Disability and Isaiah's Suffering Servant by Schipper Jeremy;

Author:Schipper, Jeremy;
Language: eng
Format: epub
Publisher: Oxford University Press
Published: 2011-04-08T04:00:00+00:00


Conclusion: the invention of the able-bodied suffering servant

The servant in Isaiah 53 has a number of traits and experiences other than disability. Thus, while disability imagery saturates this passage, later biblical texts tend to draw on these other traits. Other Hebrew Bible texts may connect the servant to the experience of righteous martyrs (Isa 57:1; Dan 12:1–3). Likewise, some recent scholarship also interprets Isaiah 53 in relation to violence experienced by contemporary oppressed communities. Jorge Pixley interprets the servant’s suffering as violence inflicted upon exiles that resist the Babylonian empire. He connects the political violence in Isaiah 53 to the political violence in Nicaragua.41 Similarly, François Kabasele Lumbala and Cyris Heesuk Moon connect the servant’s suffering to violence experienced by communities in Africa and Asia respectively.42 Nevertheless, the specific examples of violence focus on violence inflicted on the able-bodied in these comparisons of Isaiah 53 to contemporary communities.

In fact, only one reference to people with disabilities appears in these essays. Lumbala recounts the story of a mother who goes to prison to serve her oldest daughter’s sentence. During her incarceration, she worries that she cannot care for two of her other children described as ‘epileptic’ and ‘mentally retarded’ respectively.43 Lumbala does not compare the servant to the children with disabilities, but rather their elderly, but otherwise able-bodied, mother. As with their ancient typological counterparts, the servant’s disability disappears in these contemporary comparisons.

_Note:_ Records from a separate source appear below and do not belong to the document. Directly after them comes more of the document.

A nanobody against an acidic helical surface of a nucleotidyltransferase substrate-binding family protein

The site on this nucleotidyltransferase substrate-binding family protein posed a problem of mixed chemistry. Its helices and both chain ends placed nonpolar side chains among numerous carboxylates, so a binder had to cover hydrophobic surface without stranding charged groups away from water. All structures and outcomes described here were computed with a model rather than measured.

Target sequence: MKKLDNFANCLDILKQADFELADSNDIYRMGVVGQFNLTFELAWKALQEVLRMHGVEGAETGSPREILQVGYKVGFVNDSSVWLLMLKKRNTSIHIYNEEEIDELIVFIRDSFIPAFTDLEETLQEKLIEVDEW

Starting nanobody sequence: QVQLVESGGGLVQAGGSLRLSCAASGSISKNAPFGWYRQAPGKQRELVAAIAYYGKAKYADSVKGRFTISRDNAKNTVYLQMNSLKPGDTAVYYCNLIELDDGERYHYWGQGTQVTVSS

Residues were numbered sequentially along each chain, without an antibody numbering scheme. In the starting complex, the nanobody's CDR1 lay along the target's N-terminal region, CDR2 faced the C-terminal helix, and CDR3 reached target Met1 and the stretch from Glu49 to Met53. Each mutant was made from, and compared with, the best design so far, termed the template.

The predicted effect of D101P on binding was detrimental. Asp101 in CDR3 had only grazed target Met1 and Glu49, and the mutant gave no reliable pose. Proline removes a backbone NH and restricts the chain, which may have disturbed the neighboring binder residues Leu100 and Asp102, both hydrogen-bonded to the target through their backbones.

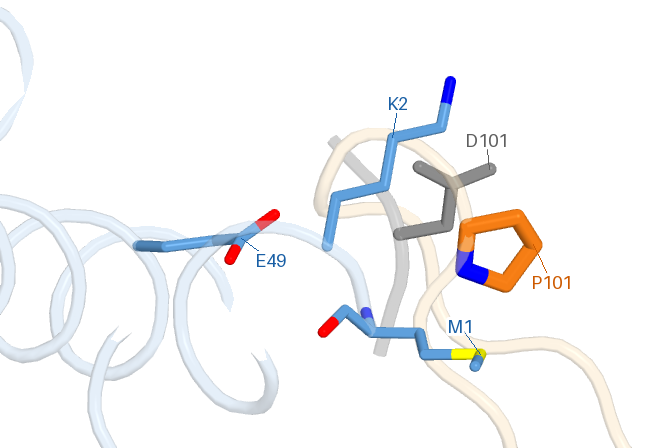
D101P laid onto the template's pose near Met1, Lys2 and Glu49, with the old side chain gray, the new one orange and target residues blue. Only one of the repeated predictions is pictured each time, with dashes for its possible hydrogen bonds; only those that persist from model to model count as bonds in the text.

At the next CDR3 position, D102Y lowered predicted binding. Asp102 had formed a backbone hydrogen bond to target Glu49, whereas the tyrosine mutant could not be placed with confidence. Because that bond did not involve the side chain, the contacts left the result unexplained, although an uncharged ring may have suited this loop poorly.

Yet, within ancient typological interpretations, the servant was not only positioned as an example of an able-bodied sufferer. Certain New Testament texts quote isolated verses from Isaiah 53 as examples of various other typological figures such as a healer, an innocent one, or a martyr. Along with early translations of Isaiah 53, these typologies show how quickly interpretations can move away from our passage’s focus on the servant’s experience of disability. At the same time, the ancient translations and quotations of our passage do not suggest that there was a unified interpretation of the servant as an able-bodied sufferer that began with Isaiah 53 itself. Instead, Isaiah 53 describes the servant as a figure with disabilities while other biblical texts incorporate the servant into a variety of typologies that have little to do with disability.

Nor does this mean that interpretations involving the servant began with a unified understanding of the servant as the typical able-bodied sufferer. That would not account for the diversity among early typological uses of the servant. In other words, the idea of the able-bodied suffering servant does not naturally arise from Isaiah 53’s depiction of the servant. Rather, this idea emerges slowly from a long process of interpretation in which the servant becomes increasingly used as an example in typologies of able-bodied suffering.

Eventually, the servant becomes more than an example of a suffering type. Instead, he becomes identified as a suffering character independent of not only his disability but also his typological framework. Once the servant is not understood as representing a typological figure nor as having a disability, interpreters are free to identify him as biblical characters traditionally understood as suffering but able-bodied.